Task details -
From the top of the records below, return each line exactly, ending with the line that contains "The target sequence, possibly".

Dataset excerpts
━━━━━━━━━━━━━━━━

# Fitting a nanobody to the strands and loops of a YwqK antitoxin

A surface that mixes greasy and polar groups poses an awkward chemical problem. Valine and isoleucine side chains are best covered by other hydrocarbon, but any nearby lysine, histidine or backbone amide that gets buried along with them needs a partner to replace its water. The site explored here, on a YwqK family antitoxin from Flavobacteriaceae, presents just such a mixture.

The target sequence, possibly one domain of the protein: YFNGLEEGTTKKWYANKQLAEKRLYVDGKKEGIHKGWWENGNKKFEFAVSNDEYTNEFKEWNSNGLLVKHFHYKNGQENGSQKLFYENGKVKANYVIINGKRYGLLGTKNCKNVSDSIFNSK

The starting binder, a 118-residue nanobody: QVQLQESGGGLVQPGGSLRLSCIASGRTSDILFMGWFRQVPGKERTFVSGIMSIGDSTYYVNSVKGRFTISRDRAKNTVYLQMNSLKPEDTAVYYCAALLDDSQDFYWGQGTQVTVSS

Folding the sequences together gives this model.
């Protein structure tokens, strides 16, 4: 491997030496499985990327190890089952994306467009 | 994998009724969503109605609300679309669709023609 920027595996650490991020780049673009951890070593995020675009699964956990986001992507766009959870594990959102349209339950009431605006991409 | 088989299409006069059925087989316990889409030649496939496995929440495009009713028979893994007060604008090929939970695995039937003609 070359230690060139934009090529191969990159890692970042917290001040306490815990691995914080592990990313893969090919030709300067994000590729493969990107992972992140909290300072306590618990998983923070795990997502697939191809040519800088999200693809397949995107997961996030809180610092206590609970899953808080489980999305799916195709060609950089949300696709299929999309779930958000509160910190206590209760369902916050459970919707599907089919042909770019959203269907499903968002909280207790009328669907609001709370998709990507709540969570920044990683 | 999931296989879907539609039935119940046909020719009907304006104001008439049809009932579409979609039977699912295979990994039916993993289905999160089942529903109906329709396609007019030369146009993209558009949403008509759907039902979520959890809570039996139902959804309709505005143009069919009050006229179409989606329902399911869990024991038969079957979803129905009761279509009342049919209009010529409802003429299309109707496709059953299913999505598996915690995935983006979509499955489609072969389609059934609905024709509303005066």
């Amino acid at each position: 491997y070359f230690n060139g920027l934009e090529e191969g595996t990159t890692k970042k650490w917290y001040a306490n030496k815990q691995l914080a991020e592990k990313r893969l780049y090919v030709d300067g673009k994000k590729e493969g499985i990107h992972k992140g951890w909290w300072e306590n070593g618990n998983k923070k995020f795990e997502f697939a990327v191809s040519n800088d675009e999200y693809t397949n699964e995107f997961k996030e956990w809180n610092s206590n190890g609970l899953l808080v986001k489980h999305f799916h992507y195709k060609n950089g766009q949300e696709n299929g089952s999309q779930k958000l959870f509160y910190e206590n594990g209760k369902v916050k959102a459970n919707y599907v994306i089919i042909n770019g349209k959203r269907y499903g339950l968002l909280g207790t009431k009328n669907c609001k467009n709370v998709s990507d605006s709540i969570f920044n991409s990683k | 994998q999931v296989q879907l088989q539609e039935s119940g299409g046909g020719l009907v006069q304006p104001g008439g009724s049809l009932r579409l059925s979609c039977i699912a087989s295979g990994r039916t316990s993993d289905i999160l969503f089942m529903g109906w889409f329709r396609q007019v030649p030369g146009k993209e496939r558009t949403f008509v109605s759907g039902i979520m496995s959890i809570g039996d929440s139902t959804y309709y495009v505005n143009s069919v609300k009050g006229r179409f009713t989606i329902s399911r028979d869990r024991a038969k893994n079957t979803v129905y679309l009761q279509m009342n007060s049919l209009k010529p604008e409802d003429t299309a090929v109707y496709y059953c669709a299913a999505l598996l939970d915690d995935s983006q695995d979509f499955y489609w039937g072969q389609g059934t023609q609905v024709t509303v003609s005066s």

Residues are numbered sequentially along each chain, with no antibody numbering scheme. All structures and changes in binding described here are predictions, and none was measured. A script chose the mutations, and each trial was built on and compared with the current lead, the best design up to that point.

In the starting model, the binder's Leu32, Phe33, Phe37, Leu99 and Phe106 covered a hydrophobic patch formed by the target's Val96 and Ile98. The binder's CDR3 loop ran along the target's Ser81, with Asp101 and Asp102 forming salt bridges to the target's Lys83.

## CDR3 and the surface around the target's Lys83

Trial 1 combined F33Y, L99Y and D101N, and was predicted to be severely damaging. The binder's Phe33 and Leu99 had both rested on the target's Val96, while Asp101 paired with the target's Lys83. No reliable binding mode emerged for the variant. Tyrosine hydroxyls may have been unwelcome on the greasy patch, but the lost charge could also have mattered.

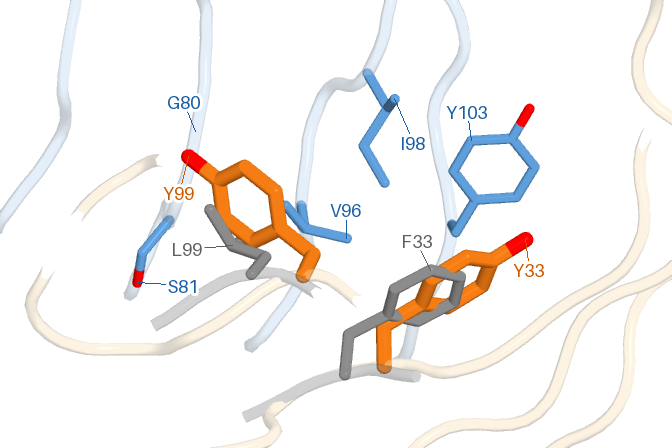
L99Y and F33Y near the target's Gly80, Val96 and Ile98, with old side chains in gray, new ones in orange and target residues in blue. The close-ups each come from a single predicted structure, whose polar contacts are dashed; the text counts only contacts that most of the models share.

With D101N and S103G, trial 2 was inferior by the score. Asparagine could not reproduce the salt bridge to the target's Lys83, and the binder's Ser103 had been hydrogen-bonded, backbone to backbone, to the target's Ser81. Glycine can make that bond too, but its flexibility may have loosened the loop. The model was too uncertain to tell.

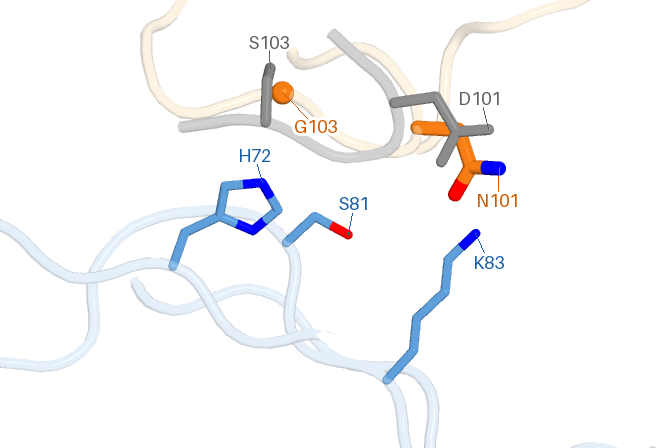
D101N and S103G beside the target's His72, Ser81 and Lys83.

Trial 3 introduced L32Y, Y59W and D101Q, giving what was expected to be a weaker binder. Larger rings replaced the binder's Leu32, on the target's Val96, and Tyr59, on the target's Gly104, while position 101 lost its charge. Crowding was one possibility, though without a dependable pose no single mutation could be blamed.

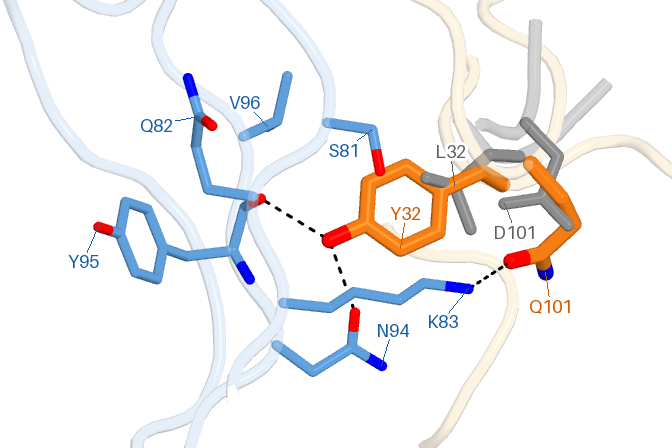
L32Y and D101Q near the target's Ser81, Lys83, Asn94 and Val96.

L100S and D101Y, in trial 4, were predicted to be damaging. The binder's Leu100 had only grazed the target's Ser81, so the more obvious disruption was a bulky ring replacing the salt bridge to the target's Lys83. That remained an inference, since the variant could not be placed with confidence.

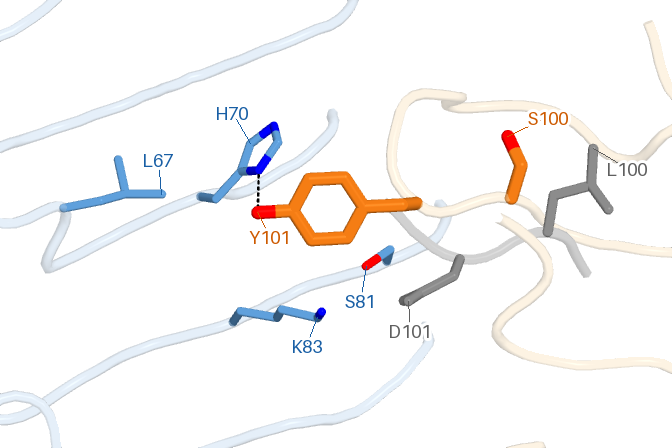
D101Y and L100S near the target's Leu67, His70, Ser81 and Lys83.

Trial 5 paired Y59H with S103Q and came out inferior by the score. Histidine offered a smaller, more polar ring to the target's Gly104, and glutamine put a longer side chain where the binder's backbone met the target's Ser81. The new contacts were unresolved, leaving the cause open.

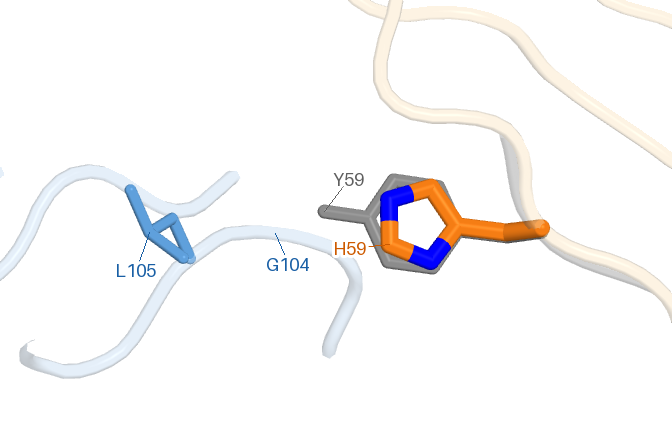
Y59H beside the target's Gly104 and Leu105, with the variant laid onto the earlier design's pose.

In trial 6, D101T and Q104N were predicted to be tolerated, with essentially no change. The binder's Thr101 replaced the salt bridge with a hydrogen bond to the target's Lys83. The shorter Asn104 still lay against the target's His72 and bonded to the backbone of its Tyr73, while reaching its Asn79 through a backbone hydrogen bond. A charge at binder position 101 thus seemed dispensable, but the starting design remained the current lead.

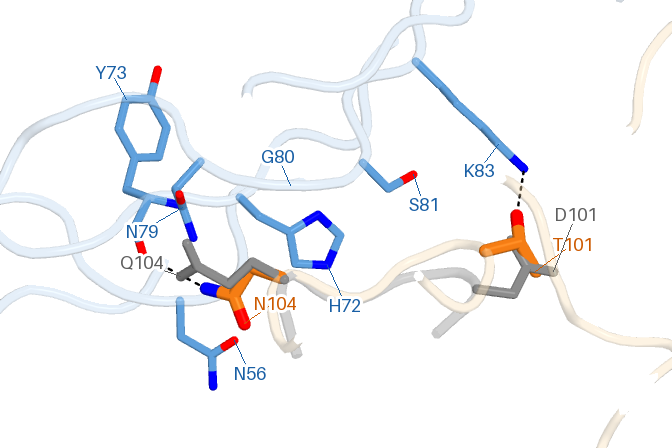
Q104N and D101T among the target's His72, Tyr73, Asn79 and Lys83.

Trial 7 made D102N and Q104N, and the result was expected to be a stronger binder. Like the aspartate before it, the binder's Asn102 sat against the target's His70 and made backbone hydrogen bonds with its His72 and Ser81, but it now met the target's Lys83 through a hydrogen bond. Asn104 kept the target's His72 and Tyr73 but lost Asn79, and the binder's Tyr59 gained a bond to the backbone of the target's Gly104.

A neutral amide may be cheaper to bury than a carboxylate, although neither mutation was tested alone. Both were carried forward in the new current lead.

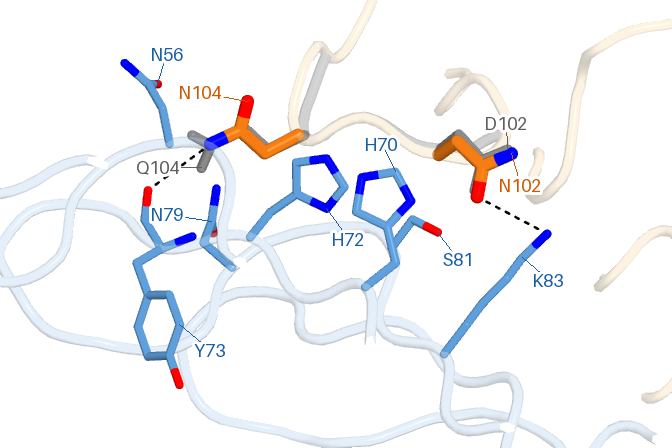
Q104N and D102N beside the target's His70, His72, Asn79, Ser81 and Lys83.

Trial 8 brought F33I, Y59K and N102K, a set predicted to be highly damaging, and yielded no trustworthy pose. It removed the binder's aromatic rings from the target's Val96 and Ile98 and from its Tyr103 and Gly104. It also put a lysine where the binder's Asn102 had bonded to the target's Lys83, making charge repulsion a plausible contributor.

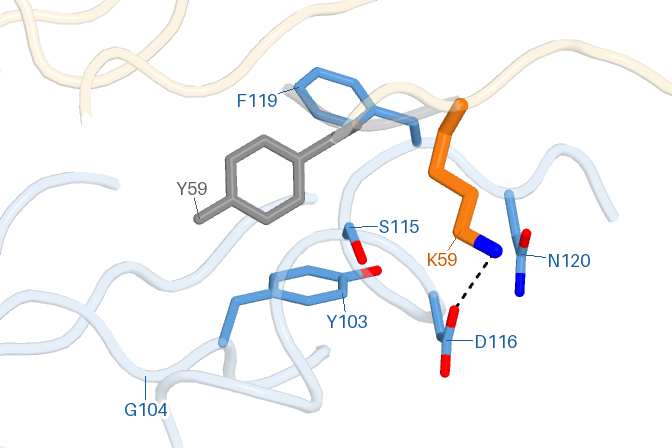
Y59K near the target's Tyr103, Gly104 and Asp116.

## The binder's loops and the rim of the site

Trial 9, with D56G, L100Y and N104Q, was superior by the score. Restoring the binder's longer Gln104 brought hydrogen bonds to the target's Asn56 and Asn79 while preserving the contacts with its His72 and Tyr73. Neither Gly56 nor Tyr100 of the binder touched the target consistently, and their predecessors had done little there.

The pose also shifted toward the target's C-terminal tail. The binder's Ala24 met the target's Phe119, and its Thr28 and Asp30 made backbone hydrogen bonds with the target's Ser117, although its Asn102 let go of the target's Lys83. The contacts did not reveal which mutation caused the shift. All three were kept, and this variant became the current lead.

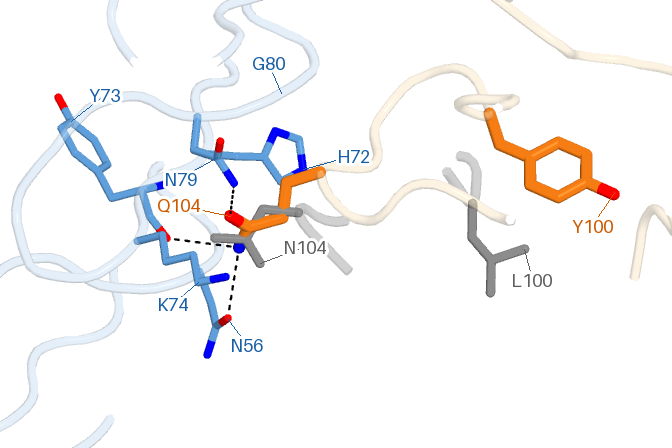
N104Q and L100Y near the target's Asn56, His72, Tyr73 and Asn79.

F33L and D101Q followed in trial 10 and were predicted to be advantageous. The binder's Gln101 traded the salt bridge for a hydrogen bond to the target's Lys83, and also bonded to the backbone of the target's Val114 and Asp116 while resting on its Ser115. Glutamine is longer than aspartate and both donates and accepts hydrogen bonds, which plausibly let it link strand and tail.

━━━━━━━━━━━━━━━━

Your response -
# Fitting a nanobody to the strands and loops of a YwqK antitoxin

A surface that mixes greasy and polar groups poses an awkward chemical problem. Valine and isoleucine side chains are best covered by other hydrocarbon, but any nearby lysine, histidine or backbone amide that gets buried along with them needs a partner to replace its water. The site explored here, on a YwqK family antitoxin from Flavobacteriaceae, presents just such a mixture.

The target sequence, possibly one domain of the protein: YFNGLEEGTTKKWYANKQLAEKRLYVDGKKEGIHKGWWENGNKKFEFAVSNDEYTNEFKEWNSNGLLVKHFHYKNGQENGSQKLFYENGKVKANYVIINGKRYGLLGTKNCKNVSDSIFNSK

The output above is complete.